## Directions for this task
Copy out every line from the records that includes "design".

## Records for the task
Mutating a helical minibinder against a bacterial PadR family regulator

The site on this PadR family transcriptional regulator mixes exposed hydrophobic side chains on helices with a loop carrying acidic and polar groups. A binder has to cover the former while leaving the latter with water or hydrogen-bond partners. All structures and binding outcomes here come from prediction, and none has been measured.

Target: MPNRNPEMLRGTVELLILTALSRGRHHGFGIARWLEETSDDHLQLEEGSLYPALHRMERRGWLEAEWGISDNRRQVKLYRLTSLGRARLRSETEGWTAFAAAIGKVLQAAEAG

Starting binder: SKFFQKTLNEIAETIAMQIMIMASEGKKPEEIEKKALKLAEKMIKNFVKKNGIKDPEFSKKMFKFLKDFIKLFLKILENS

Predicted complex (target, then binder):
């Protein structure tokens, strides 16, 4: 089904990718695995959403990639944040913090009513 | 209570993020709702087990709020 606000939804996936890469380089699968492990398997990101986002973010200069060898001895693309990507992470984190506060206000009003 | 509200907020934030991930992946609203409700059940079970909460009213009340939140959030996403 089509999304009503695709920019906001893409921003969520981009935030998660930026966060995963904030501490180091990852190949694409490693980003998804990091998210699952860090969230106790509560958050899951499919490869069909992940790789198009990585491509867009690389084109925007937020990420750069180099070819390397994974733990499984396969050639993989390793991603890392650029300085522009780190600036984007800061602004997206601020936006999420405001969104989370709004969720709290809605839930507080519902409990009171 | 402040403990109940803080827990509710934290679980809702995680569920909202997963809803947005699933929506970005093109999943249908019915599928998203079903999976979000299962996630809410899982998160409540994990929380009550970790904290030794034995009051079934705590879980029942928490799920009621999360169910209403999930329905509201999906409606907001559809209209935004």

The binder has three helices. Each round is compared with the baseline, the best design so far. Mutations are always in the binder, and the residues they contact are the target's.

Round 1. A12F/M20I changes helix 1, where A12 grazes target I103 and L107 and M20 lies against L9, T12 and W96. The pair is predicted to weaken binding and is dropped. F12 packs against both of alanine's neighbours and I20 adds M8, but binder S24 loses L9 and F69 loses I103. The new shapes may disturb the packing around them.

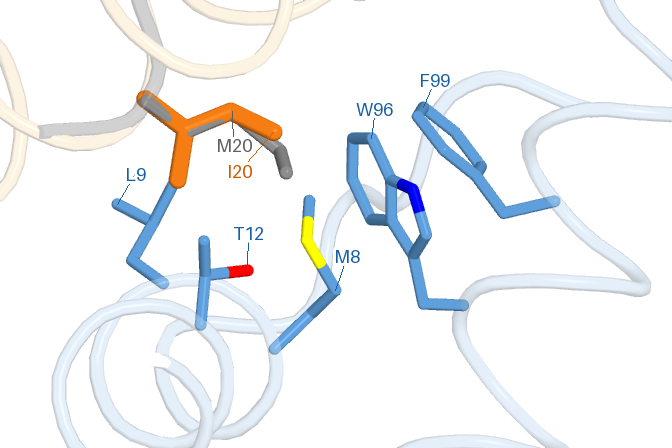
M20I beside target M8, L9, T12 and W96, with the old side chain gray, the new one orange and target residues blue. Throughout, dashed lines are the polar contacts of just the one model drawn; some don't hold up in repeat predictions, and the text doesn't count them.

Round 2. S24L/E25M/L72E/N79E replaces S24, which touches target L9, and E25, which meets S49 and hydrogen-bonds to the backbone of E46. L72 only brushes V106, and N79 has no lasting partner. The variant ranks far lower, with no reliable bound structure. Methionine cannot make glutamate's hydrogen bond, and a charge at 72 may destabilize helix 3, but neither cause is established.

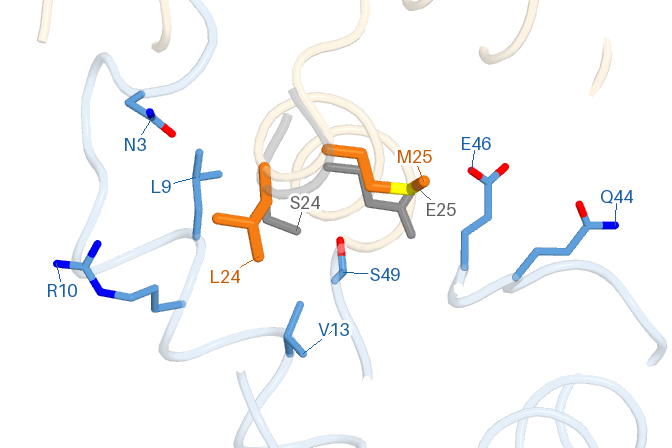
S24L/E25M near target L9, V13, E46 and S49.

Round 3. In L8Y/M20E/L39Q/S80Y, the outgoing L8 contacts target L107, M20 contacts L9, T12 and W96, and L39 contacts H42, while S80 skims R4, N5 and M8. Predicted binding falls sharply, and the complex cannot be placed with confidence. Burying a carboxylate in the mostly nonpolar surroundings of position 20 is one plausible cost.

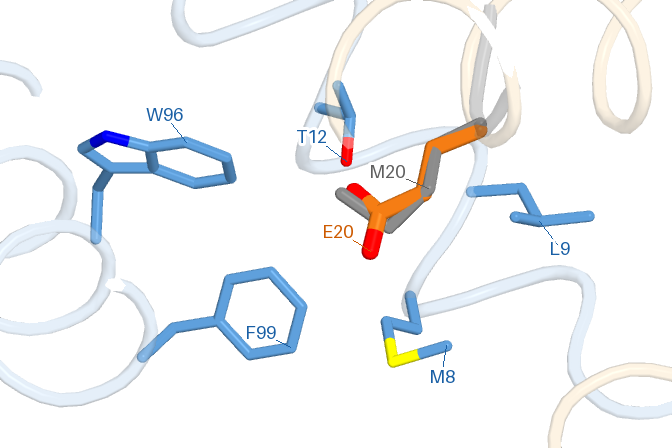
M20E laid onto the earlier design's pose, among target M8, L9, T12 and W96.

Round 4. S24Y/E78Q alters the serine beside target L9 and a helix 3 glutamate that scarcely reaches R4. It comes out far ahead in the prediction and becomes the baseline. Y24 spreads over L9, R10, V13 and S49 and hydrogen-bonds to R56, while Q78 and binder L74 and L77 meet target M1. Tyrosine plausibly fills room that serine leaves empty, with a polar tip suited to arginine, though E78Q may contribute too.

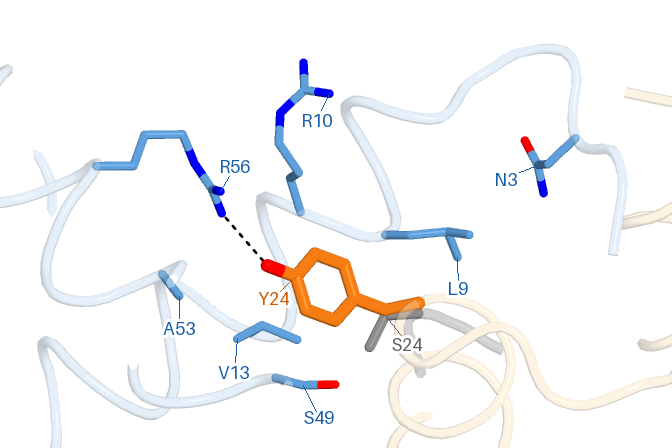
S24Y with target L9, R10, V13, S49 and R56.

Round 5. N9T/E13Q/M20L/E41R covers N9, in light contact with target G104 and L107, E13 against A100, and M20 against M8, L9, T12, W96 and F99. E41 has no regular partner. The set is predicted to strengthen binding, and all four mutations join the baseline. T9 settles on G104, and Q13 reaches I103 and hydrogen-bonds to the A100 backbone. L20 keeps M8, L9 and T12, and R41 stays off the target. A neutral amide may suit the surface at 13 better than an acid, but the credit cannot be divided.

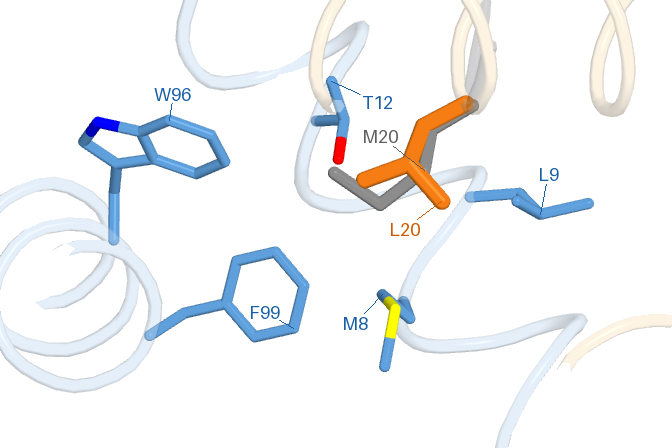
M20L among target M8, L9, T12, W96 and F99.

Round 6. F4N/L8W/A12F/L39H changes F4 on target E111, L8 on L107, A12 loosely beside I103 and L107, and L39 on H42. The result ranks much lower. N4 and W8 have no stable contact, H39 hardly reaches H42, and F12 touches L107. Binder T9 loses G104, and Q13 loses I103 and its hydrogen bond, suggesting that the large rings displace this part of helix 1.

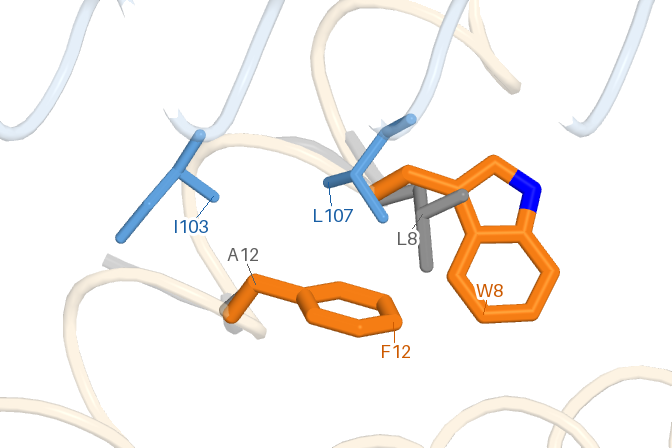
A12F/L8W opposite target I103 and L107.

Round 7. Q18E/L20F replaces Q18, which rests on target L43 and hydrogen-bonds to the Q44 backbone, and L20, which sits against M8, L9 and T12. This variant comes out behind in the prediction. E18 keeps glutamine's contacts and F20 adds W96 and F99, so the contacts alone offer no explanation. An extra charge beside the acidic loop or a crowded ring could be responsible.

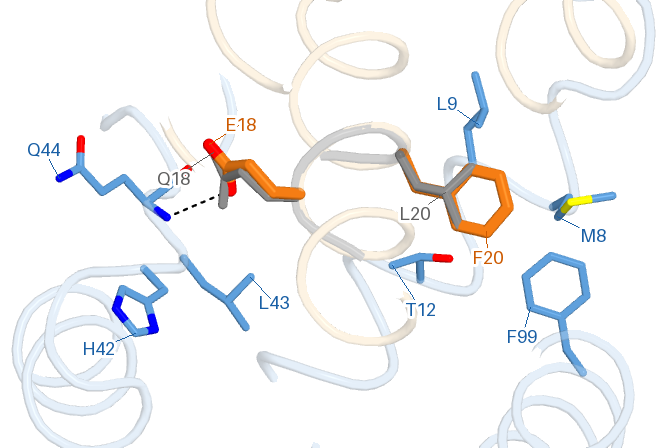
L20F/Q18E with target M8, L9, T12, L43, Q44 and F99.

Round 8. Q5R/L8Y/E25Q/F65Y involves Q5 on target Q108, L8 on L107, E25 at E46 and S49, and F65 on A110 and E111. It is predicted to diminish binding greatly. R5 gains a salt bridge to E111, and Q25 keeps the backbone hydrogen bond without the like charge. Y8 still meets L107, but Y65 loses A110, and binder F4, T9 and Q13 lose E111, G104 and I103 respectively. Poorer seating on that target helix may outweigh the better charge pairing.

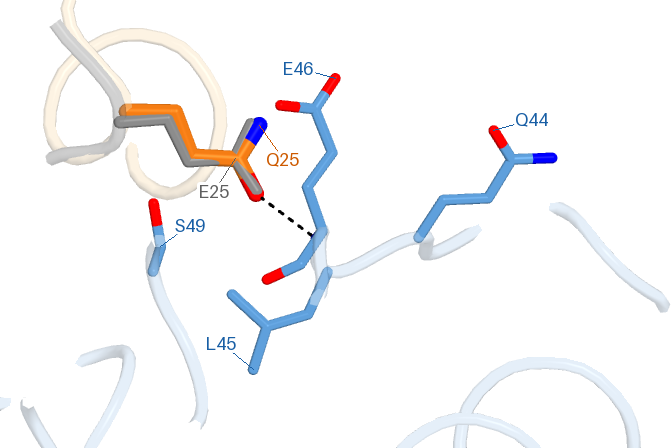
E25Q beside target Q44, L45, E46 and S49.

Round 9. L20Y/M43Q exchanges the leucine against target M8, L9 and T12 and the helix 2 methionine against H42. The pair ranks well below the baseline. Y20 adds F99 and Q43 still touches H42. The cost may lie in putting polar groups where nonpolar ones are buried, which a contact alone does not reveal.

## Problem solution
The binder has three helices. Each round is compared with the baseline, the best design so far. Mutations are always in the binder, and the residues they contact are the target's.
M20E laid onto the earlier design's pose, among target M8, L9, T12 and W96.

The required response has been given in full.